Даже историческое прошлое не казалось здесь далеким. На юге земля перепахивалась и засеивалась заново настолько быстро, а жители строили дома из таких непрочных и пожароопасных материалов, что за пару поколений все изменялось до неузнаваемости. Черную Страну же приходилось буквально вдыхать с каждой пройденной милей. Как бы ни пытался Белламус огнем утвердить свое присутствие на севере, но лесов всегда оставалось больше. Нападение на Черную Страну было похоже на избиение горы: на все его усилия она реагировала с абсолютным безразличием. И это была не просто видимость: в каком-то смысле эта земля оставалась единым мощным организмом – неимоверно древним и могучим.

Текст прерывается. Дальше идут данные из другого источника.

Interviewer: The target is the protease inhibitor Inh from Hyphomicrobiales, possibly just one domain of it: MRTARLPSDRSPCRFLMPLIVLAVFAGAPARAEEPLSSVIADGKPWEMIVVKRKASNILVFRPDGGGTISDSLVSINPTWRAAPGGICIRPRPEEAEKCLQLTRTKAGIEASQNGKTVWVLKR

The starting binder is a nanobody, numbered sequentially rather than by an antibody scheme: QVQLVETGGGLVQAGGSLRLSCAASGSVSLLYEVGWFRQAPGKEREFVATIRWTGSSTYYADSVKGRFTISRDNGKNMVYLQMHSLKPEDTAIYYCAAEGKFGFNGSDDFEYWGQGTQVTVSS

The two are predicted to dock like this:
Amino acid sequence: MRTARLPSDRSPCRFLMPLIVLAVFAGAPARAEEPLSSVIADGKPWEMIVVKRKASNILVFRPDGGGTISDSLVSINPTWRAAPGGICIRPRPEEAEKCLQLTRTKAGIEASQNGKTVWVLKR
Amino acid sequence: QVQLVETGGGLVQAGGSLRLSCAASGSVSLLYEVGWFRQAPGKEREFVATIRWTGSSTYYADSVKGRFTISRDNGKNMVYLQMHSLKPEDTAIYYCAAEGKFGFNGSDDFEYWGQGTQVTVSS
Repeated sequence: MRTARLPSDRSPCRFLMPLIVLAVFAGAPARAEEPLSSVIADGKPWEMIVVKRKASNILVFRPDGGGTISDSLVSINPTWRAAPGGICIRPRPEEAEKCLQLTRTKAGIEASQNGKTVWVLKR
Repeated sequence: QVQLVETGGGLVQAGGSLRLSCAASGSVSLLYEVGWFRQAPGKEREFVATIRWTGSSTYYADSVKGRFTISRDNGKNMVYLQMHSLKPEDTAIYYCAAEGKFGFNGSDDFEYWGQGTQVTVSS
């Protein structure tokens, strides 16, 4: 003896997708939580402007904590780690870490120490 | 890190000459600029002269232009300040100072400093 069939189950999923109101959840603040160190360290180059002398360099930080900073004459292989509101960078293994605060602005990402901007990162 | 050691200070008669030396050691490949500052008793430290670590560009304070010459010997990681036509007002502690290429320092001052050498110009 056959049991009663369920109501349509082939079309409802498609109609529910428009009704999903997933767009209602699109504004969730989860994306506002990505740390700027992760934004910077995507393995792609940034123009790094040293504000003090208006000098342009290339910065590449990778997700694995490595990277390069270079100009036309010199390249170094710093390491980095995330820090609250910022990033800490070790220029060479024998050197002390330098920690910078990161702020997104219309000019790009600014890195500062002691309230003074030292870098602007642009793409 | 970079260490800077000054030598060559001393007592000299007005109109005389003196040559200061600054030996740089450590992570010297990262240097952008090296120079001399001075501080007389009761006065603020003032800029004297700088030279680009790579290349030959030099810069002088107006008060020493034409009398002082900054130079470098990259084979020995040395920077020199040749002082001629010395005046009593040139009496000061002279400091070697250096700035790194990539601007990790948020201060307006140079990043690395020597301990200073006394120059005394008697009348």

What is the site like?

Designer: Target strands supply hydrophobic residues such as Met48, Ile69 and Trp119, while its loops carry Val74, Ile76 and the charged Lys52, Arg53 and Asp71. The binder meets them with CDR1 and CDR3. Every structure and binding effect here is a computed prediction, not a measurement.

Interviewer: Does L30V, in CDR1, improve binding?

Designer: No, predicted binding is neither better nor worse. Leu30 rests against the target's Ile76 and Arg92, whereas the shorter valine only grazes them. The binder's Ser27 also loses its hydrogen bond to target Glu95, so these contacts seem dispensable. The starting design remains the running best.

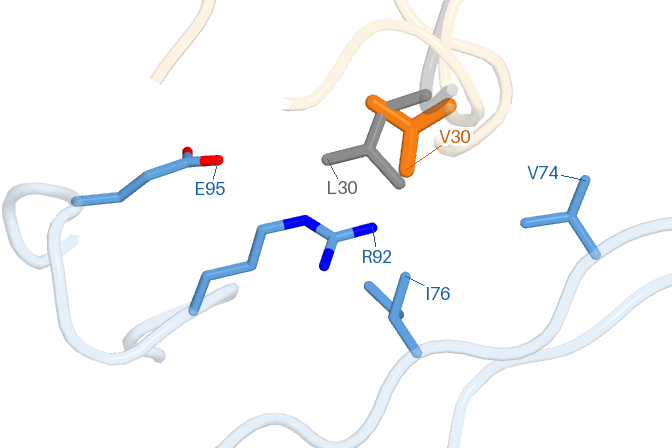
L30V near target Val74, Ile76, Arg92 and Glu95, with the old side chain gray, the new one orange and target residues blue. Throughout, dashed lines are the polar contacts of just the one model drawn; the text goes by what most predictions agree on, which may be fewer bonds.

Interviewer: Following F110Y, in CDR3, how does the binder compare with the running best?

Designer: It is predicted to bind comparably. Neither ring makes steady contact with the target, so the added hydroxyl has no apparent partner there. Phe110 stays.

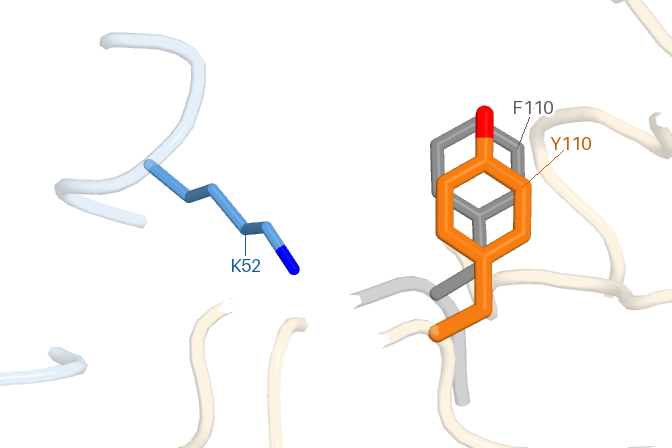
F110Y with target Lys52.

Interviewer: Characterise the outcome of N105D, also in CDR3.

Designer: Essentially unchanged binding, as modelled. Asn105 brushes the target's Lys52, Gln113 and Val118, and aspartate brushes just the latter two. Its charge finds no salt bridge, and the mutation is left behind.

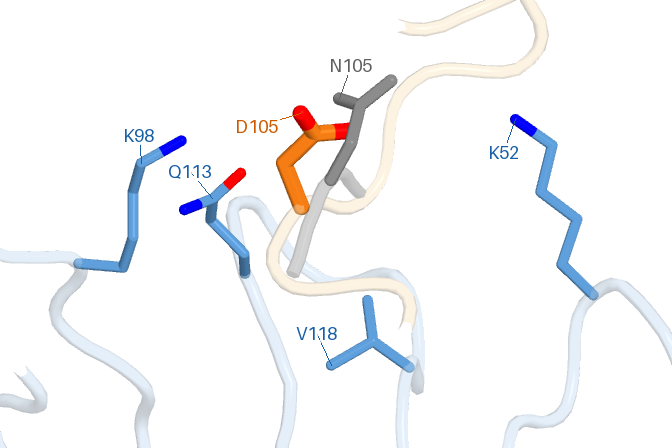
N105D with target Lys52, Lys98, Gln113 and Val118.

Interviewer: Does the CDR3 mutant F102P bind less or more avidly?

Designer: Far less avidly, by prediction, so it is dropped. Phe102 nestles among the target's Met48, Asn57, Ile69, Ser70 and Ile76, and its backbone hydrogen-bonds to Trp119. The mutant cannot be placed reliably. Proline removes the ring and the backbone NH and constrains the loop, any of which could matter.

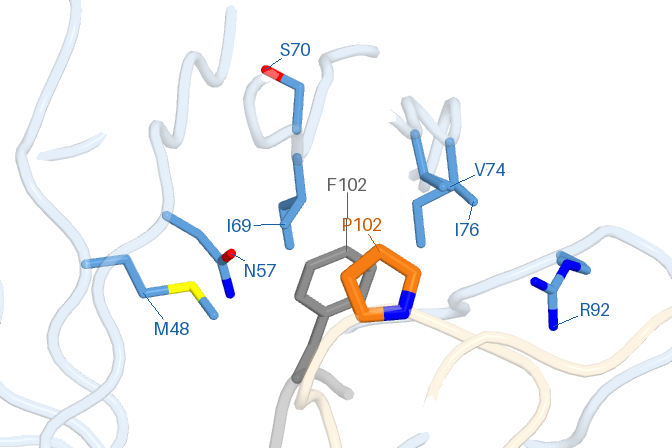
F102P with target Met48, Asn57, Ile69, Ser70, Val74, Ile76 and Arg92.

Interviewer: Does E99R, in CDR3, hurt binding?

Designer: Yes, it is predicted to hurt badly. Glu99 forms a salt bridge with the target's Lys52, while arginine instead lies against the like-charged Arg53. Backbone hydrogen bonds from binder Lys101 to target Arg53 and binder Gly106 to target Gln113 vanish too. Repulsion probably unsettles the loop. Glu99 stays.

Белламус покачал головой, отгоняя тяжелые мысли. В это утро, решив не встречаться ни с Адрас, ни с чуждым миром снаружи, он вернулся к своим бумагам. Та, что лежала сверху, была совершенно нечитаема – бессмысленные цепочки букв, случайным образом разделенные на непонятные слова. Белламус отставил в сторону кружку и провел пальцем по строчкам, хмуря лоб.
– О!
Он оглядел стол и из-под одной из бумаг вытащил треснувший деревянный прямоугольник, который сам был немногим толще бумажного листа. В прямоугольнике были проделаны несколько дюжин маленьких дырочек. Осторожно положив его на пергаментный лист, Белламус убедился, что каждая крошечная дырочка точно легла на одну из написанных в нем букв. Буквы, прочитанные последовательно с некоторыми догадками о том, где должны располагаться пробелы и знаки препинания, сложились в следующий текст:
Мой выскочка, как ты просил, я очень сильно выкрутила Королевскую Руку, и теперь ты не будешь ни отозван, ни обременен другим графом. Я…

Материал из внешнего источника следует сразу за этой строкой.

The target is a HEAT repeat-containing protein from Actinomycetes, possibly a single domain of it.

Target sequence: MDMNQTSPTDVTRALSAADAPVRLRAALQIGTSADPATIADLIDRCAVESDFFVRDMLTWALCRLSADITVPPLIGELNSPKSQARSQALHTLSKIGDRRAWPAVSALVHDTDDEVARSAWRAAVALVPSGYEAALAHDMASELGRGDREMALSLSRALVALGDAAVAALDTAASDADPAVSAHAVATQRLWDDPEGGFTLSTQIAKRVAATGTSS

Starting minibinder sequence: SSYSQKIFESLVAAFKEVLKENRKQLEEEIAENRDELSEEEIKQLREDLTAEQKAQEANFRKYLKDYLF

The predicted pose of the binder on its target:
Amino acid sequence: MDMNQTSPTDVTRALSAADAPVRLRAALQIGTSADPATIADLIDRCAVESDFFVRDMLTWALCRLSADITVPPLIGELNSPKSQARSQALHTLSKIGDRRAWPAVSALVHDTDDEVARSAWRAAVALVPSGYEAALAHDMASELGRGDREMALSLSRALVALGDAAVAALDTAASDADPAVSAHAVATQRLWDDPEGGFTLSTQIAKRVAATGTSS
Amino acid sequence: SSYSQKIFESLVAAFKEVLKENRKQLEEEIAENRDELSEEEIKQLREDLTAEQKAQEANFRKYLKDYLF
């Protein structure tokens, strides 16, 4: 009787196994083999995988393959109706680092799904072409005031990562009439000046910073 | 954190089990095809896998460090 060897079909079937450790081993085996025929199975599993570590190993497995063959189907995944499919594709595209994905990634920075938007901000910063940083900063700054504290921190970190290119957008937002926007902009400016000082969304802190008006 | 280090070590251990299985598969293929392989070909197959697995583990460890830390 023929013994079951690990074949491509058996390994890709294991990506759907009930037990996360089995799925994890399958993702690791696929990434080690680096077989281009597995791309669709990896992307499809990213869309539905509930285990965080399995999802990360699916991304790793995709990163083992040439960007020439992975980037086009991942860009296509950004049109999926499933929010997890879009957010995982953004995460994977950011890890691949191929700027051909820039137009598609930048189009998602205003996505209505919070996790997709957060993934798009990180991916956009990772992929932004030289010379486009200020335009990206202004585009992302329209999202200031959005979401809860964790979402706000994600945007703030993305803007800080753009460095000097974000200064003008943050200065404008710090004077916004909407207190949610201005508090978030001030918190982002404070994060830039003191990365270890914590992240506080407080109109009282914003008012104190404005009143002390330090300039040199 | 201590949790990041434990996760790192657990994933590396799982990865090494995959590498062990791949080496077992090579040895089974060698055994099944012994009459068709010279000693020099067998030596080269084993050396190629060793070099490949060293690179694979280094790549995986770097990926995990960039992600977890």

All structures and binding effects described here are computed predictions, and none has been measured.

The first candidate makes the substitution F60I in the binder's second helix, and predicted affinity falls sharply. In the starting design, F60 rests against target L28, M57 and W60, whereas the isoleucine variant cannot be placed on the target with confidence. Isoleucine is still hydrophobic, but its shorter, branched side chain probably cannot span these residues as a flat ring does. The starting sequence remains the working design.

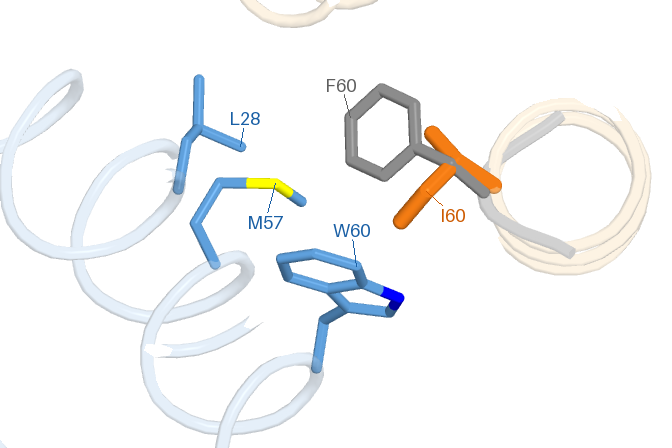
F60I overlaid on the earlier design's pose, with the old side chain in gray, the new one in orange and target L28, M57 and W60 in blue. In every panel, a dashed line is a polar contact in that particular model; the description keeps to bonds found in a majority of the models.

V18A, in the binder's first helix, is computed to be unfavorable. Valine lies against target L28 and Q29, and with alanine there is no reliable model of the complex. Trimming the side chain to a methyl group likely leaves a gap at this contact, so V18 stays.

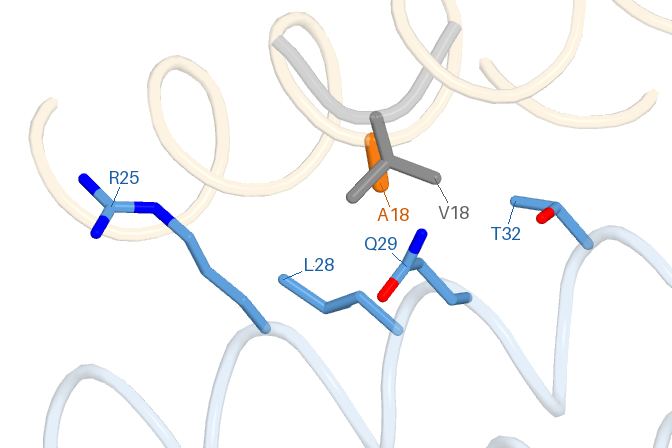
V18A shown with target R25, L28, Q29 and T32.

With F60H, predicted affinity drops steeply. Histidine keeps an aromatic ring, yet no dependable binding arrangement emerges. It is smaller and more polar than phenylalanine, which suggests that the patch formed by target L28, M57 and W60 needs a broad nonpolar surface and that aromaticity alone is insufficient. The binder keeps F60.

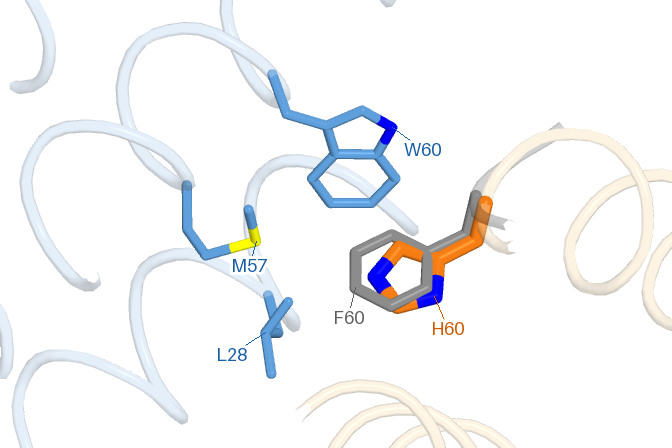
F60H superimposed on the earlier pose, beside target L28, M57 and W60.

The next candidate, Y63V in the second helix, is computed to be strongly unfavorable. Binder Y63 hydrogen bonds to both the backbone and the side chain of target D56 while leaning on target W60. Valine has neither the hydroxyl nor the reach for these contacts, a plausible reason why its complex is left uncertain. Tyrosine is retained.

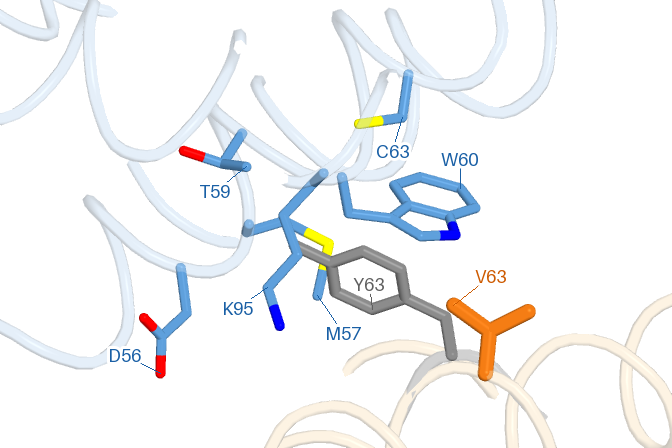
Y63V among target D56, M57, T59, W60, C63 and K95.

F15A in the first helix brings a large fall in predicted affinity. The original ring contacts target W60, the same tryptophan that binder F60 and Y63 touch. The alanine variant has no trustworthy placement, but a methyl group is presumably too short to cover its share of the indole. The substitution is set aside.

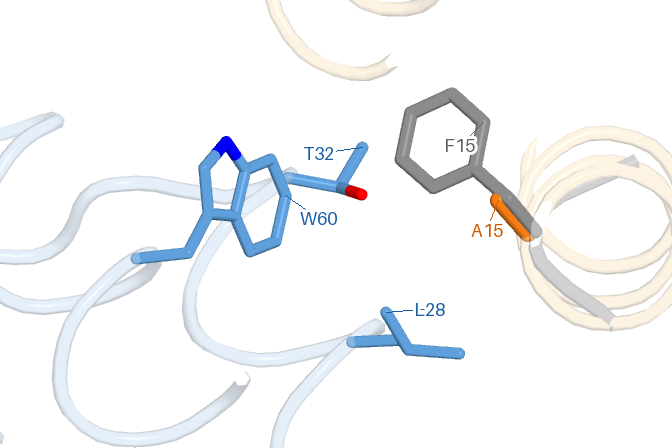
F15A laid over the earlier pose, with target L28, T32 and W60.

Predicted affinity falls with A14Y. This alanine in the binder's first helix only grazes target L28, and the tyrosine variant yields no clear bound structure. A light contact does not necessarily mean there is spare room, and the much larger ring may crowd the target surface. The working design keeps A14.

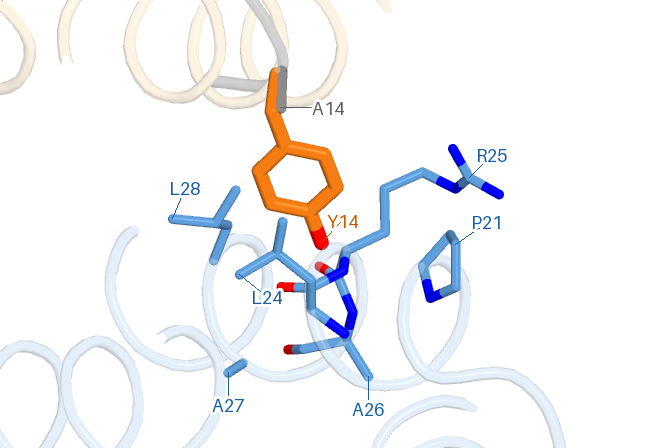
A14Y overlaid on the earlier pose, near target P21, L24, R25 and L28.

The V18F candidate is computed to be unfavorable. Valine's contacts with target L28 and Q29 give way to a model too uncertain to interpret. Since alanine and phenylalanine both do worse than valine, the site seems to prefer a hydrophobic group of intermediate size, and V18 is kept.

Белламус перевернул деревянный трафарет другой стороной и, осторожно выровняв его по нижнему краю, прочитал остальную часть текста, скрытого на странице:
…также вбросила в Королевское Ухо идею о том, чтобы сделать тебя Хозяином Севера. Посмотрим, какие всходы даст это семя. Не забудь привезти для меня подарок. А.
Общаясь с многочисленными информаторами, Белламус использовал множество шифров. Этот предназначался исключительно для переписки с Арамиллой. Существовало всего два таких деревянных трафарета – один был у него, другой у королевы.
Белламус не доверял почти никому. И Арамилле в том числе. Он чувствовал ее привязанность к себе (замешанную, как он предполагал, на любопытстве), но при этом не верил, что обладает для нее каким-то особым значением. Она помогала ему только потому, что ей нравилась эта игра и связанный с нею риск. Кроме того, она наслаждалась им физически. Она находила его интересным, но он прекрасно понимал, что если попросит ее пожертвовать хоть чем-то для нее ценным, то натолкнется на холодное удивление. Словом, он не доверял ей, но верил в ее коварство. Он никогда не видел, как она вливала в королевские уши нужные слова, но часто убеждался в их эффективности. Раз или два ему доводилось почувствовать силу этих слов, наблюдая за тем, как ловко она управляла разговором. Каким-то образом любая мысль, которую хотела внушить королева, всегда оказывалась к месту. К тому же, если бы у Арамиллы ничего не вышло, она не стала бы ему писать, из осторожности предпочитая хранить молчание.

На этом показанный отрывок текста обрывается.